Every time I've ever called out bad behavior I've been called bad. Every single time. When I called out the FDA on inappropriate behavior, when I challenged the Office for Human Research Protections, when I named Cornell and Mount Sinai Medical School as participating in problematic human subjects research on pregnant women; when I, at my local newspaper, revealed that city council made deals that they shouldn't have made that were not in the best interest of the taxpayers—over and over and over again I've been called bad. There was one time in my life that there were some kids that were acting incredibly violently at the bus stop and everybody turned to me and said, "Alice has to fix this because Alice fixes everything," because I'm the New Yorker in the Midwest, so I fix everything. I'm the person who is expected to be obnoxious and call stuff out, because I'm a New Yorker, so that's what I do.
So I ended up trying to deal with this, trying to call the school system, which didn't help, trying to deal with the family, which didn't help, and ultimately one day just lost it and dragged one of these kids home and presented them to the parents who were not at the bus stop as they were supposed to be. And the father throttled me in front of the kids, which was rough for me because it's one thing to be throttled, it's another thing to scare a bunch of kids. And I had to do a lot of soul-searching about the question of whether or not I should have bothered. Particularly because everybody in the neighborhood kept coming to my front door wanting to tell me how bad they felt about this, but they wanted to me to take care of them because they were feeling bad about this.

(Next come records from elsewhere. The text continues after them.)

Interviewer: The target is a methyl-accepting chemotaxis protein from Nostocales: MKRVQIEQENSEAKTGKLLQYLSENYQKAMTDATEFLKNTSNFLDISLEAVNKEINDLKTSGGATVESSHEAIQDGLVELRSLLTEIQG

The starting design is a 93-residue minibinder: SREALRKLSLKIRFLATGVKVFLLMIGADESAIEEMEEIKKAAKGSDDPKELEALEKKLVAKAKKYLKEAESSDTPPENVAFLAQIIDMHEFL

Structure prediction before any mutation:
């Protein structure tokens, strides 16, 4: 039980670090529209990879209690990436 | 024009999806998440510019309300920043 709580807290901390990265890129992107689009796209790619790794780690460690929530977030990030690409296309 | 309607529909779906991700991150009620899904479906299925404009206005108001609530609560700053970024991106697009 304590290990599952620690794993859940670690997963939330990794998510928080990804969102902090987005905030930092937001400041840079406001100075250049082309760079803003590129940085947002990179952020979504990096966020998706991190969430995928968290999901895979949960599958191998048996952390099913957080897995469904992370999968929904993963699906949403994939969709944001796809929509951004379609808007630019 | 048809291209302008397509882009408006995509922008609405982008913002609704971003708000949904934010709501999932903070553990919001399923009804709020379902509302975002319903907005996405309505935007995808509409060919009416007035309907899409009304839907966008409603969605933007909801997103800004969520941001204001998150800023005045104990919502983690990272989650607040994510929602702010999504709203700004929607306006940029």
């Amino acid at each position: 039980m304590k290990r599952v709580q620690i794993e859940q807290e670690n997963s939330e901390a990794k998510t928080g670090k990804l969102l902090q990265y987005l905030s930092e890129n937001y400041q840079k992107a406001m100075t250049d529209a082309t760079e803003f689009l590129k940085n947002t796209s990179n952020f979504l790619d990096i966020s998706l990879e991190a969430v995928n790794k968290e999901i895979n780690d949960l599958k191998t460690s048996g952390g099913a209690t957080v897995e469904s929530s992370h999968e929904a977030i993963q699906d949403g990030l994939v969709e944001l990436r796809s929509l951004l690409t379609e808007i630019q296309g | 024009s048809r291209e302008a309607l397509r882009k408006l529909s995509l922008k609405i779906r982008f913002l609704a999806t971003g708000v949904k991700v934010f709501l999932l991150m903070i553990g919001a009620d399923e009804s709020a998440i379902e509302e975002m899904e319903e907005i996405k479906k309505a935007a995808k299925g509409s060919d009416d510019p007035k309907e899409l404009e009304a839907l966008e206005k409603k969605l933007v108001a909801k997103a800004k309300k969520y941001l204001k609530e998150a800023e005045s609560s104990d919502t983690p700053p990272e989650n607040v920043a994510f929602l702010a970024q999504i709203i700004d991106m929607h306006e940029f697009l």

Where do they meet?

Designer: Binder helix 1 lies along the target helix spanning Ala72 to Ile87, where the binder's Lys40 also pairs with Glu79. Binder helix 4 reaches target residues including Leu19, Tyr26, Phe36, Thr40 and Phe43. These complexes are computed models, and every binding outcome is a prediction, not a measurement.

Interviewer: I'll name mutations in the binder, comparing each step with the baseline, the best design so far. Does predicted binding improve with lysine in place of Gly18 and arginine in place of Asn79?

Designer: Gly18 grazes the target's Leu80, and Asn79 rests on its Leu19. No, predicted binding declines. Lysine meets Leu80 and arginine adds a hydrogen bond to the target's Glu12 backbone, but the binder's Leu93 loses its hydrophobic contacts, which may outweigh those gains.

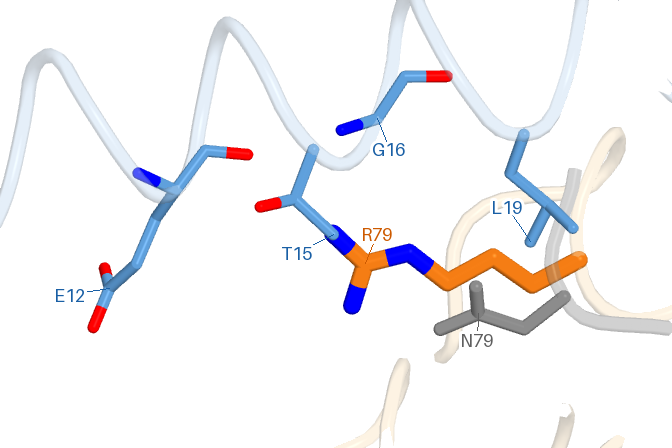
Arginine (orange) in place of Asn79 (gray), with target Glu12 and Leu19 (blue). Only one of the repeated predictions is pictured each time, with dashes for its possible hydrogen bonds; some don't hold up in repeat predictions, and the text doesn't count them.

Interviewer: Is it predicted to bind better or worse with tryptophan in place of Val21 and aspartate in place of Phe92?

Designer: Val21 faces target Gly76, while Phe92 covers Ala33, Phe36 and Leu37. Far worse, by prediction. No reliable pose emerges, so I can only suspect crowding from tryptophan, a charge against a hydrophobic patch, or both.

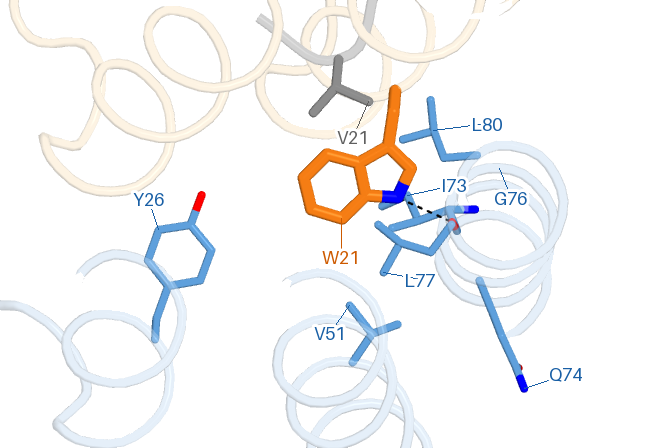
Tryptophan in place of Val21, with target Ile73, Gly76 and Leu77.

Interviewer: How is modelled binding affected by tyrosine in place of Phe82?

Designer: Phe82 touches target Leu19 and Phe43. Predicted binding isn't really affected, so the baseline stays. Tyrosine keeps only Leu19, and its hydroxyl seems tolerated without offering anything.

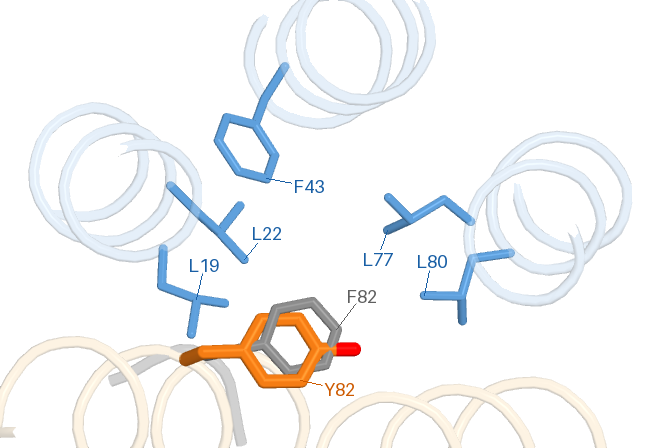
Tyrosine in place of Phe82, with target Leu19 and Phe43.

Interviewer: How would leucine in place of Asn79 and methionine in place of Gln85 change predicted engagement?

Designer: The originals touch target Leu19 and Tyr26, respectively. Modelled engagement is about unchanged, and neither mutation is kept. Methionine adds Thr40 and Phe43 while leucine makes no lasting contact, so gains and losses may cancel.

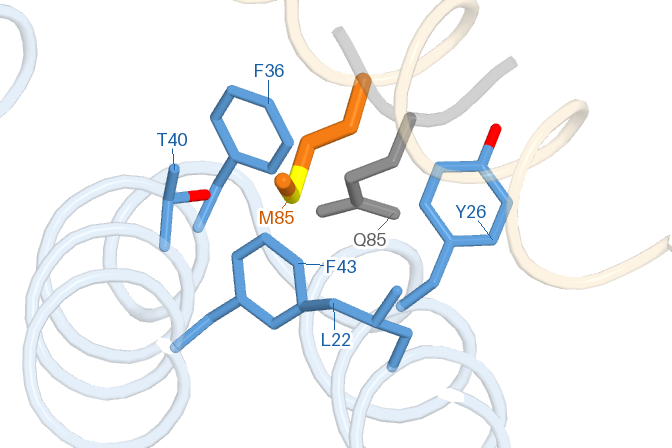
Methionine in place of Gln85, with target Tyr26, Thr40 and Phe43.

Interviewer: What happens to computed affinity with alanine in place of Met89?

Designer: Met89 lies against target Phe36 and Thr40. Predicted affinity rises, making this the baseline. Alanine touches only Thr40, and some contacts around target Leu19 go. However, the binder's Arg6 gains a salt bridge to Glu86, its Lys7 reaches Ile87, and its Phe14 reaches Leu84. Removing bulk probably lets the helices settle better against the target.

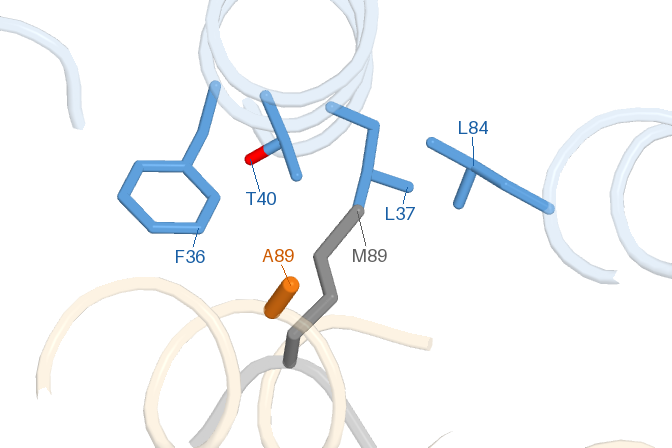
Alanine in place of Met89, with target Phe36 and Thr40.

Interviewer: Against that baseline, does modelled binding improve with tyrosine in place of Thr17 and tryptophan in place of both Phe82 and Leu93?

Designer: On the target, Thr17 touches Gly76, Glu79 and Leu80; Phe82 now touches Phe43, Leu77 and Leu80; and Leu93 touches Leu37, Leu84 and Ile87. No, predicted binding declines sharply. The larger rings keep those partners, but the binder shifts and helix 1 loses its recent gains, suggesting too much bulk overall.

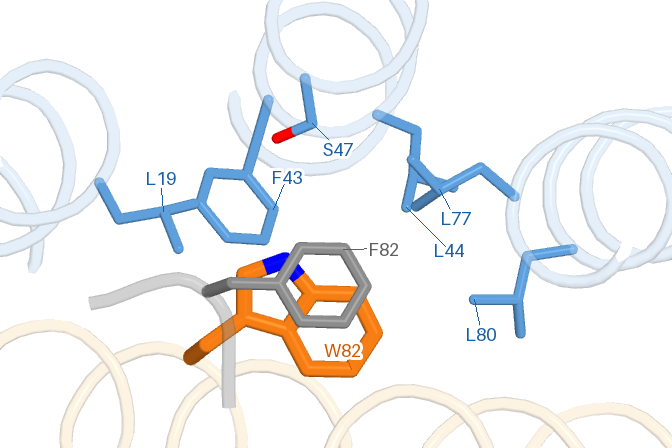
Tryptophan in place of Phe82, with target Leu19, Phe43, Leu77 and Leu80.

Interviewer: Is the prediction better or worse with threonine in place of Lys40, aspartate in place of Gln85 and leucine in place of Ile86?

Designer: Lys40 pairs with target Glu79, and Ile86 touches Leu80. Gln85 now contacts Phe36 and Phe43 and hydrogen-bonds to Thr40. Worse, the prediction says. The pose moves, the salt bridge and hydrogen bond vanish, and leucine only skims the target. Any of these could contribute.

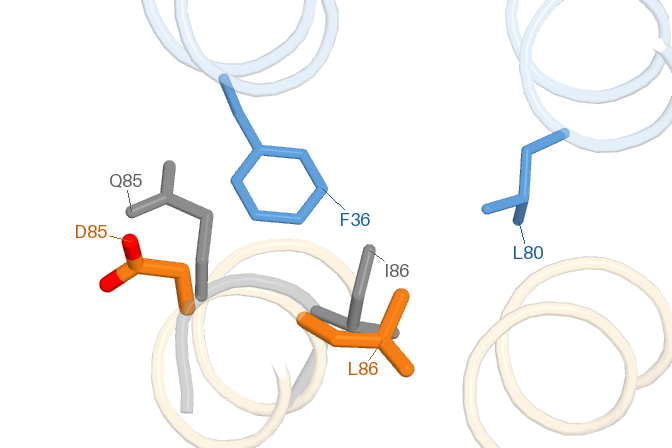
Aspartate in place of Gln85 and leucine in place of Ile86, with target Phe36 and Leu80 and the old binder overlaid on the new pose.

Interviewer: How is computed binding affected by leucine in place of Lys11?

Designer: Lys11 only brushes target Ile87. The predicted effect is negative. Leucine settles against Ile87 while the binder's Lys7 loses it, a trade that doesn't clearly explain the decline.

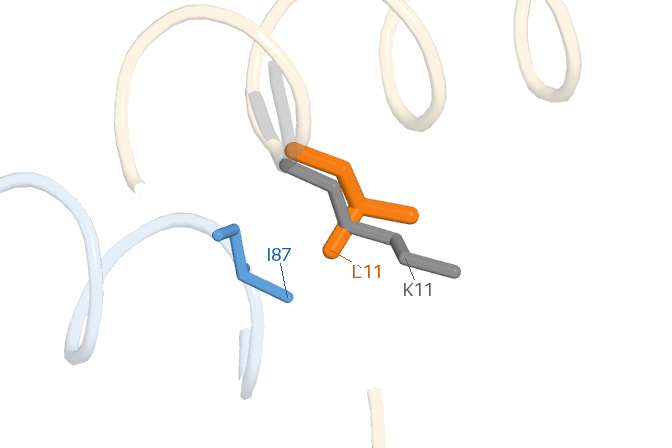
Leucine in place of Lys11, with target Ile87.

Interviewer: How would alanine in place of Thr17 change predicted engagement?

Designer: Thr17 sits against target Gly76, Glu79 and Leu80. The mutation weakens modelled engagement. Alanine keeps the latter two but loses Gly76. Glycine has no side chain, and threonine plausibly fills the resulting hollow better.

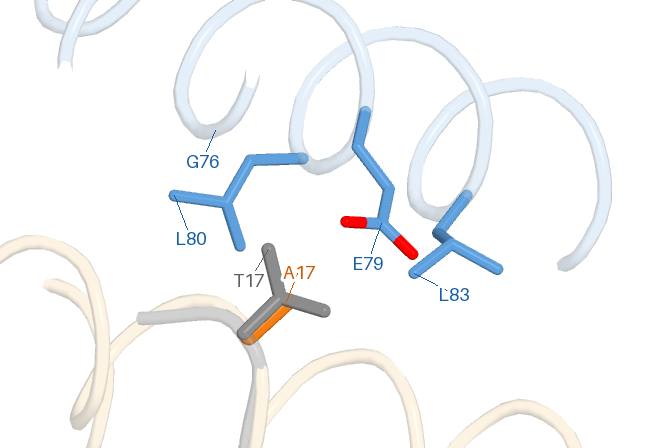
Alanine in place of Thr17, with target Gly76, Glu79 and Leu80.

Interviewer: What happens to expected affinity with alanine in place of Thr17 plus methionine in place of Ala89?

And I thought to myself, "Well, like at what point do we say 'it's not my job to fix all the bad stuff in the world'?" But maybe if more of us thought it was, maybe if more of us had that "New Yorker" voice in our heads rather than the "Midwestern" voice in our heads—the New Yorker voice, to me, saying "Do get involved," the Midwestern voice says, "Don't get involved. Don't get involved. Don't get involved."
If more of us had the attitude of, well, maybe it is our job to step up and stand up to injustice then the pain of it would be distributed better and we might get things done faster. The reality of standing up in terms of integrity is people often back away and say, "Well you have the personality" or "You have the resources and you have the privilege so you can do this but I can't do it." And the reality of whistleblowing and doing the exposing of injustice is that you're often alone.